Marieke Koekkoek, juriste en moeder van twee, is de nummer vier op de kandidatenlijst van Volt. Volt is één van de 37 partijen die op 17 maart strijdt voor een plek in de Tweede Kamer. Voor deze pan-Europese partij gaat 17 maart een spannende dag worden, de peilingen zijn positief. Emma Moll sprak met Marieke over Volt, haar visie op democratie en transparantie, en haar politieke toekomst.
Hoe kwam Volt op jouw pad?
Ik heb Volt leren kennen in 2017, het jaar van het Brexit referendum. De Europese Unie was aan het wankelen en daardoor ontstond het idee van Volt als beweging. Een Française, een Italiaan en een Duitser bedachten dat er iets miste in Europa: meer Europees denken. Na het verschijnen van een NRC-artikel over Volts Europese missie voelde ik me meteen aangetrokken tot de partij. Wat mij aansprak was het idee dat je op basis van feiten en wetenschap beleid gaat maken, met heel Europa samen. Juist nu, met Brexit en toenemend populisme, is er een positieve tegenbeweging nodig. Een beweging die Europeanen weer enthousiast maakt voor Europa.
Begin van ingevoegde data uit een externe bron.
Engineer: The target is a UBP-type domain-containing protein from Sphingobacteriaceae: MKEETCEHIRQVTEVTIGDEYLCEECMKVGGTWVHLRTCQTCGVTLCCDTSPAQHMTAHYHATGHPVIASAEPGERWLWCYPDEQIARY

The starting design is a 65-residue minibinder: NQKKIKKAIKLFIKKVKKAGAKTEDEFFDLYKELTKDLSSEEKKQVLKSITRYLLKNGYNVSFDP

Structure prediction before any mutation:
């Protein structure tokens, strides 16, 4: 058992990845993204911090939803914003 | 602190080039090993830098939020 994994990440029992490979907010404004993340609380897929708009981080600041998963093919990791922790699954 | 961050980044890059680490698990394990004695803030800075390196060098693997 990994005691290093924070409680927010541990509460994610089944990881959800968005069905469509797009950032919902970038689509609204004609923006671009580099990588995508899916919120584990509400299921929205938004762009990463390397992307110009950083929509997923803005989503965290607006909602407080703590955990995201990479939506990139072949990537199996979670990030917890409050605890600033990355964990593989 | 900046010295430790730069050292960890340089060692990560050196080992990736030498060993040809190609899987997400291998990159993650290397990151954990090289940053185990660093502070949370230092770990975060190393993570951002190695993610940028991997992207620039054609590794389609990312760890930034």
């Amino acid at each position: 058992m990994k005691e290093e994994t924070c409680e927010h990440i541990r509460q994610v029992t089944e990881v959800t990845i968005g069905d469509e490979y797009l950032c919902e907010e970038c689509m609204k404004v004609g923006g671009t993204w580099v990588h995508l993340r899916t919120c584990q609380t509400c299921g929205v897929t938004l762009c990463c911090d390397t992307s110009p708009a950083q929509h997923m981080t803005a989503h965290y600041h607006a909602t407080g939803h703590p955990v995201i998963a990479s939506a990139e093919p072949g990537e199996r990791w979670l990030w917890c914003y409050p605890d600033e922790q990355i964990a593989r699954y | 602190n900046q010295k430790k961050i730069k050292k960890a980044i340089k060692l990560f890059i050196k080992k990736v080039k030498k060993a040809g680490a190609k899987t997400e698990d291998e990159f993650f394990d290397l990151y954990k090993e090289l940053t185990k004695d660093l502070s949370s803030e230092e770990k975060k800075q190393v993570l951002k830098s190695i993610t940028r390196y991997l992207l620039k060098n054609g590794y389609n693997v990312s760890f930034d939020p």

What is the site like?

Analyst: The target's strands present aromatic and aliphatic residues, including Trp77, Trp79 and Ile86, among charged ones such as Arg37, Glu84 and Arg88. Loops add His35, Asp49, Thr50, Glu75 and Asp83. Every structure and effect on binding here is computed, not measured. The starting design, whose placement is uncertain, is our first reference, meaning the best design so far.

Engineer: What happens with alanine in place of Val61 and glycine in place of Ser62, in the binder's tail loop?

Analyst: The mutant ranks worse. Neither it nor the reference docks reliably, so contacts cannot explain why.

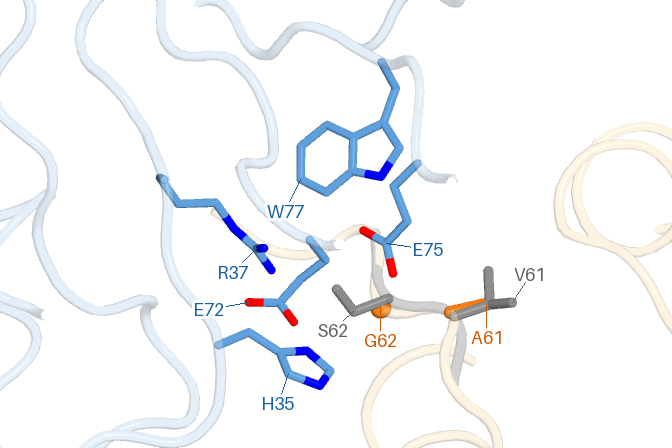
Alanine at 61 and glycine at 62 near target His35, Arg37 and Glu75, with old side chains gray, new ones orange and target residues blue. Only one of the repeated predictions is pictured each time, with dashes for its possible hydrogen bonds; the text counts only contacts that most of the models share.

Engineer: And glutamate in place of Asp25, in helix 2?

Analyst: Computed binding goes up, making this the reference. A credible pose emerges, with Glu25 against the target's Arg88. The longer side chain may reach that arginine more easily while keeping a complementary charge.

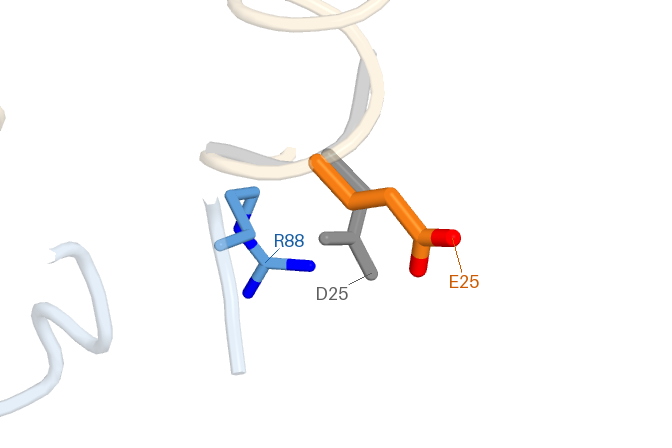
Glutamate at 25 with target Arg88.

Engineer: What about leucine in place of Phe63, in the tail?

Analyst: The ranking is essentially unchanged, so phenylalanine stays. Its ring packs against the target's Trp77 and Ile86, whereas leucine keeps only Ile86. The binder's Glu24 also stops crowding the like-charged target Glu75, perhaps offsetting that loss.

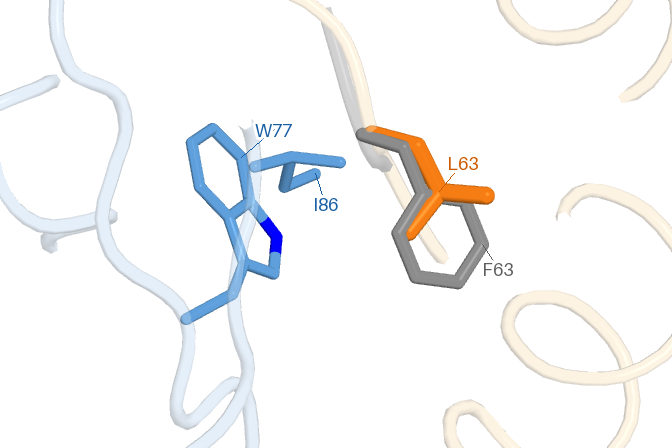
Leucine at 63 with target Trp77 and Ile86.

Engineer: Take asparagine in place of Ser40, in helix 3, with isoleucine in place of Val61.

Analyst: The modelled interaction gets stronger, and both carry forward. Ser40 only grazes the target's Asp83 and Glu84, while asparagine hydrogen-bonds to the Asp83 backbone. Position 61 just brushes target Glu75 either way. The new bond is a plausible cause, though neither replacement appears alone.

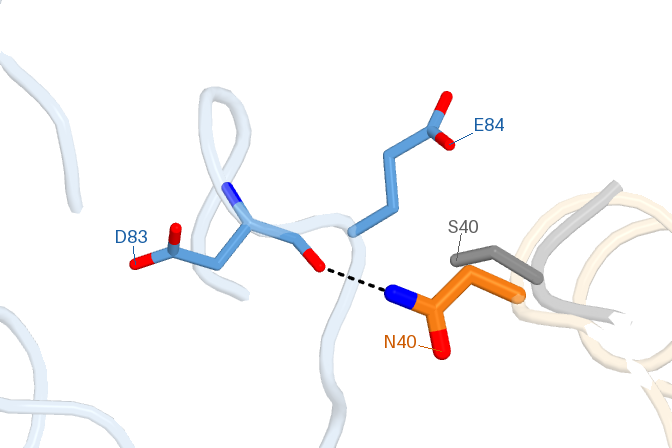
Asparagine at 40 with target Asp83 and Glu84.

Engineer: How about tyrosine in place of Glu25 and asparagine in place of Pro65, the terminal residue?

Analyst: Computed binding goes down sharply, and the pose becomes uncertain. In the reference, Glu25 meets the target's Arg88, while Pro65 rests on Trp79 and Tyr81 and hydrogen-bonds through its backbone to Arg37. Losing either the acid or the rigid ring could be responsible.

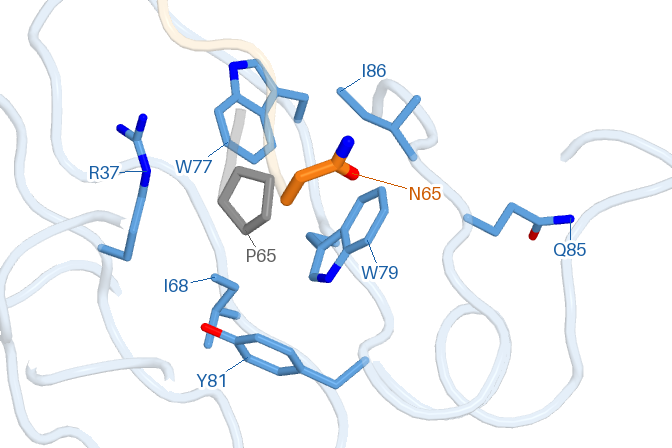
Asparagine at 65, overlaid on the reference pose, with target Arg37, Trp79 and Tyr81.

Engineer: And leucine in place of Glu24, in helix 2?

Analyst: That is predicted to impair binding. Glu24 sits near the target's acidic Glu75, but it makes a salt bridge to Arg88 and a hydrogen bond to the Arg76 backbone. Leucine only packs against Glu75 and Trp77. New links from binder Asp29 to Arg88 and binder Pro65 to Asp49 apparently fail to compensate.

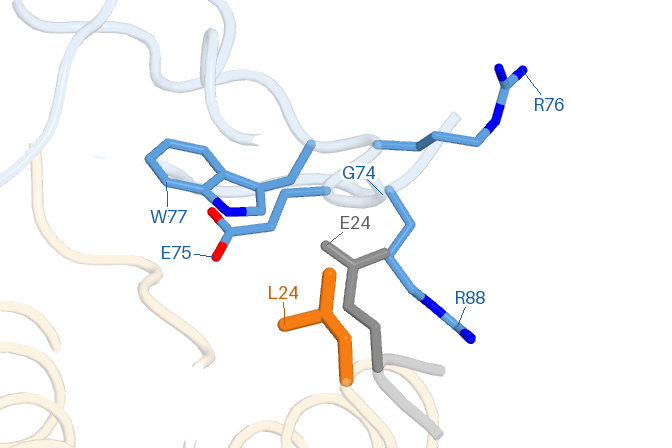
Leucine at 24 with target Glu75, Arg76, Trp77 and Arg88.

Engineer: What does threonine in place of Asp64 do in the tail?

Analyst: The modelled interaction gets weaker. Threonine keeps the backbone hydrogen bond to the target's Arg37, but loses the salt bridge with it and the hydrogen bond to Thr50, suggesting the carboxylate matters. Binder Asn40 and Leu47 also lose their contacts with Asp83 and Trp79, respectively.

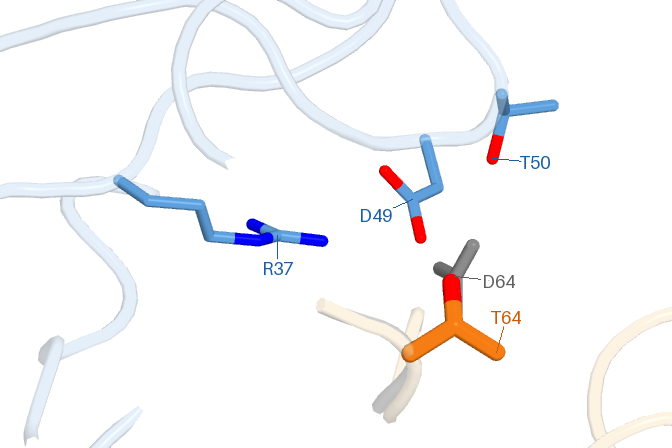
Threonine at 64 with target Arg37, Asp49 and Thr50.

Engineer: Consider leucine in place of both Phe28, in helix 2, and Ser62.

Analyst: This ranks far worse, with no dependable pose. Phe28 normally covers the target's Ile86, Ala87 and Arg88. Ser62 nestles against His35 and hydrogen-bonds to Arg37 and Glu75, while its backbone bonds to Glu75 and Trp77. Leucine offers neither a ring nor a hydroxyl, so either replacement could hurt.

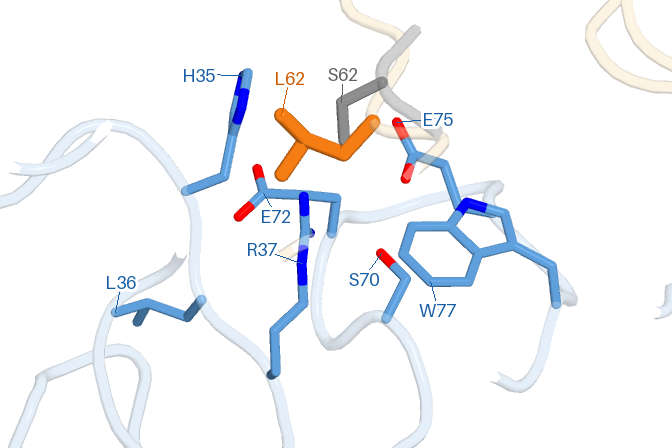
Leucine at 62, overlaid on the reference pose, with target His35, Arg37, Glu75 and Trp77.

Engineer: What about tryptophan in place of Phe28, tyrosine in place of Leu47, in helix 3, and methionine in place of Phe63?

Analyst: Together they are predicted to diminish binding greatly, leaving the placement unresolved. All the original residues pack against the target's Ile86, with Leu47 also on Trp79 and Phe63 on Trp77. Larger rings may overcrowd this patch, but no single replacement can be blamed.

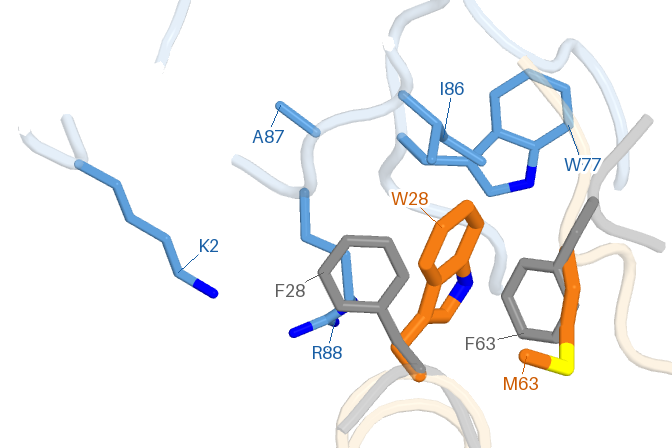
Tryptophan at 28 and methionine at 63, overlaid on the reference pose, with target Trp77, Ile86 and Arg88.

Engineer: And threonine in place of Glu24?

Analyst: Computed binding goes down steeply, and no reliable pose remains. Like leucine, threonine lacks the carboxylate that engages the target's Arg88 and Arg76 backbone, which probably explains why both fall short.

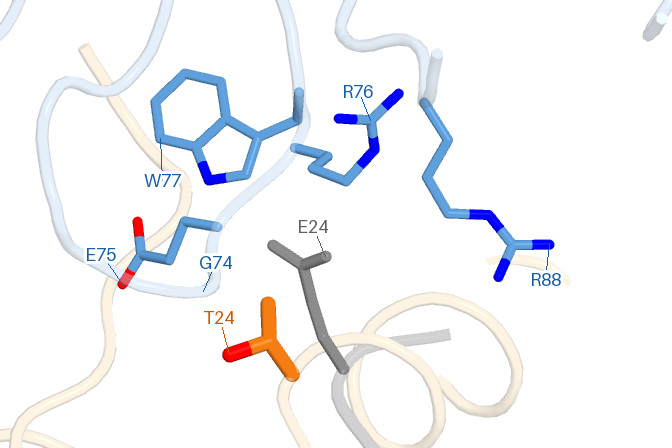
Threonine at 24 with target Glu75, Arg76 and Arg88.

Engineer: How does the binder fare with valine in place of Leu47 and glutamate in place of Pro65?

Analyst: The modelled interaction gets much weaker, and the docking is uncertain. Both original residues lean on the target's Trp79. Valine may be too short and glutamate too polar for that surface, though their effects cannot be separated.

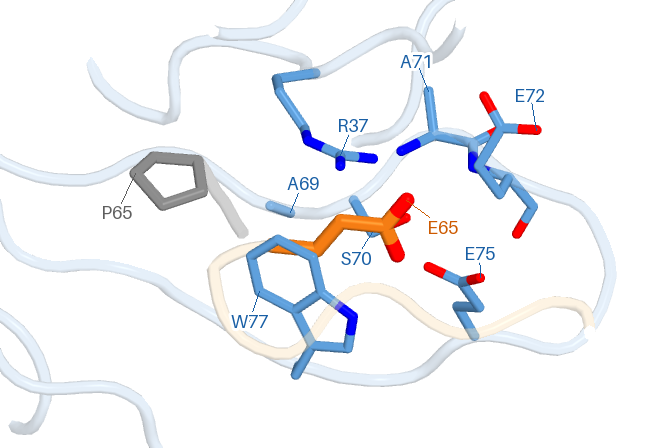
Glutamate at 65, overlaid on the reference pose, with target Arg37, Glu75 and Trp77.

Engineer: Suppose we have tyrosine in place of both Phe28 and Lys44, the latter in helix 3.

Daarom heb ik Volt gevraagd of ze mijn juridische expertise in internationaal handelsrecht konden gebruiken. De reactie van Volt was erg enthousiast en zo ben ik in het beleidsteam gekomen.’
Hoe ben je van het beleidsteam in de ‘actieve’ politiek gekomen?
Toen ik in het beleidsteam kwam, waren we bezig met het voorbereiden van de Europese Verkiezingen van 2019. Er was een grote meetup gepland in Amsterdam, waar we ons verkiezingsprogramma ‘Amsterdam declaration’ zouden presenteren. Door mijn positie in het beleidsteam kreeg ik de kans om dit congres te leiden. Ondanks dat ik net was bevallen van mijn tweede kind, had iedereen bij Volt het volste vertrouwen in me. Ze wilden me overal bij helpen, waardoor ik dacht, deze mensen zijn anders. In het begin aarzelde ik wel om de politiek in te gaan, maar ik voelde mij bij Volt zo op mijn plek.
Versplintering van de politiek?
Ik denk dat wij een belangrijke toevoeging zijn, er zijn maar weinig partijen die een visie hebben op welke hervormingen nodig zijn om Europa optimaal te laten functioneren. Op deze manier zijn wij niet anti- of pro-Europa, we zijn voor verbetering. Een pro-Europees geluid hoor je wel in de politiek, maar met als argument dat het alternatief zonder Europa, een slecht alternatief is. Volt heeft een unieke visie en bundeling van standpunten die aansluiten bij veel partijen die al in de Kamer zitten. Volt denkt niet in de Nederlandse ‘rechts’ versus ‘links’ mentaliteit, wij kunnen fungeren als een soort plakband ertussen. De partij is niet ontstaan in Nederland, als reactie op Nederlandse problemen, maar in Europa, als reactie op Europese vraagstukken.
Door deze grensoverstijgende focus wordt Volt niet in heel Europa op dezelfde plek op het politieke spectrum gezet.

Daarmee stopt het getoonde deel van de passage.